Records drawn from a dataset:
○ ○ ○ ○
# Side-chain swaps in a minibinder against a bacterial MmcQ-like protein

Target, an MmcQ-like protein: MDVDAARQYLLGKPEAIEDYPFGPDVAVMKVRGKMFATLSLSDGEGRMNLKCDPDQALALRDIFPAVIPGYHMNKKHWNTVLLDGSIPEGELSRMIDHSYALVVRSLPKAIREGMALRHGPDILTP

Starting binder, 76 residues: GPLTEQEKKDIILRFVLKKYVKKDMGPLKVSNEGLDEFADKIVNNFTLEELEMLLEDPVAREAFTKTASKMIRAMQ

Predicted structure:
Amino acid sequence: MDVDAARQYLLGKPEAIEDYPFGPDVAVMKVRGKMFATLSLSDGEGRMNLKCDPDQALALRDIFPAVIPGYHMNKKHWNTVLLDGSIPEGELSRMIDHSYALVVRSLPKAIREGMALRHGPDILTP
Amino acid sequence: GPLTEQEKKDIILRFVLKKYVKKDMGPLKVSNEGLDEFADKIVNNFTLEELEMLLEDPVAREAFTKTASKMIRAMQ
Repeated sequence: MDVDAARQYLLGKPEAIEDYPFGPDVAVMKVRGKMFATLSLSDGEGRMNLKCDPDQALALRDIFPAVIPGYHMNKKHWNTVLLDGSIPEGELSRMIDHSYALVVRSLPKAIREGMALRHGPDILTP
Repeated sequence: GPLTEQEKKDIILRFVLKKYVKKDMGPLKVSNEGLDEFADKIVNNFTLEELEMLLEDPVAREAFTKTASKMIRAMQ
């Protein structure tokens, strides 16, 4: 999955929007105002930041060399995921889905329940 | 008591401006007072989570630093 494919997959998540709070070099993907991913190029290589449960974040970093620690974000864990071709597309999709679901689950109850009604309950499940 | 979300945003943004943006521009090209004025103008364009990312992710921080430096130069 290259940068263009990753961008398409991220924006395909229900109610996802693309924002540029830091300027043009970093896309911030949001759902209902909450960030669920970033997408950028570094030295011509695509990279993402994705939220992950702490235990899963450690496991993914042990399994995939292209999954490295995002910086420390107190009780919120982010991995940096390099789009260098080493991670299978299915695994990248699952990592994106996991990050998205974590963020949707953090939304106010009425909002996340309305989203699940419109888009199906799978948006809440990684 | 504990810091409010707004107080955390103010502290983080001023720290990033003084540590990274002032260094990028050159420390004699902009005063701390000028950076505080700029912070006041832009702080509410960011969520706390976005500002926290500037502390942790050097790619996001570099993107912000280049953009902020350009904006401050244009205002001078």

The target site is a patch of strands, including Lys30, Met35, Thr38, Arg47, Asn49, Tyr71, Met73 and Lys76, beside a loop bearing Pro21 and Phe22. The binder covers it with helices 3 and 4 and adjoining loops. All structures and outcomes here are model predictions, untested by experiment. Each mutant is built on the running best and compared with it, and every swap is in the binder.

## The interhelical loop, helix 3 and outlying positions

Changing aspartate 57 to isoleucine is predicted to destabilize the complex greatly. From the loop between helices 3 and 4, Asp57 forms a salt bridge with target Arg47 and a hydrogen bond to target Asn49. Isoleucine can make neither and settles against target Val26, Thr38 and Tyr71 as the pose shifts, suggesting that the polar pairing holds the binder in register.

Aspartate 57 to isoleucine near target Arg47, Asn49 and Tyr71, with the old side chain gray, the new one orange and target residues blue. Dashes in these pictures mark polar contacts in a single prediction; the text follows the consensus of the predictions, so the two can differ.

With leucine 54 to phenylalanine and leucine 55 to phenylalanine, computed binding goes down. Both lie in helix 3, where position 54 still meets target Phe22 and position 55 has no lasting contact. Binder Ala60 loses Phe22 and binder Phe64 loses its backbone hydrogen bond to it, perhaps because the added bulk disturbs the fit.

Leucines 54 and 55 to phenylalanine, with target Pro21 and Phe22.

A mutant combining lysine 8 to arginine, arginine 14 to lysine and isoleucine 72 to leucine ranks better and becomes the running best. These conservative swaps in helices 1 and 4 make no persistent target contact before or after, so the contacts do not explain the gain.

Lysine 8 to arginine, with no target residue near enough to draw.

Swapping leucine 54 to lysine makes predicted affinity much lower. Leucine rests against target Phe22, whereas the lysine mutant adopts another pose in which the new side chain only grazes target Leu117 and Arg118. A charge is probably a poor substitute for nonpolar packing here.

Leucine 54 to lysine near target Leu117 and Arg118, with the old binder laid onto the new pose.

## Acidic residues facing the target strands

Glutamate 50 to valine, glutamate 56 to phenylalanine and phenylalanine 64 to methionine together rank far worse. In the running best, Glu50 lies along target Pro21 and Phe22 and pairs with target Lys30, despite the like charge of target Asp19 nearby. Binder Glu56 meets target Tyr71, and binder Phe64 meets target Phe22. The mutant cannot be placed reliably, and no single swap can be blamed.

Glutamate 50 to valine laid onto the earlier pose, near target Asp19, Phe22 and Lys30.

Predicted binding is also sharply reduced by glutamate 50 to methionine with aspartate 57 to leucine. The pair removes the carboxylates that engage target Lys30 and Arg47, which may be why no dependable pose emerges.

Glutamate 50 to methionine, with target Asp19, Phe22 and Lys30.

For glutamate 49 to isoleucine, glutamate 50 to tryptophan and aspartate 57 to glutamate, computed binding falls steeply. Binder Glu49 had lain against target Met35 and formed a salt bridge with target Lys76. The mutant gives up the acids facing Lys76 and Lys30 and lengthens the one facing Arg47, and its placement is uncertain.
○ ○ ○ ○
→ **Exercise instructions**
Search the records for the word "GPLTEQEKKDIILRFVLKKYVKKDMGPLKVSNEGLDEFADKIVNNFTLEELEMLLEDPVAREAFTKTASKMIRAMQ". Copy every line that has it.

→ **Finished task**
Starting binder, 76 residues: GPLTEQEKKDIILRFVLKKYVKKDMGPLKVSNEGLDEFADKIVNNFTLEELEMLLEDPVAREAFTKTASKMIRAMQ
Amino acid sequence: GPLTEQEKKDIILRFVLKKYVKKDMGPLKVSNEGLDEFADKIVNNFTLEELEMLLEDPVAREAFTKTASKMIRAMQ
Repeated sequence: GPLTEQEKKDIILRFVLKKYVKKDMGPLKVSNEGLDEFADKIVNNFTLEELEMLLEDPVAREAFTKTASKMIRAMQ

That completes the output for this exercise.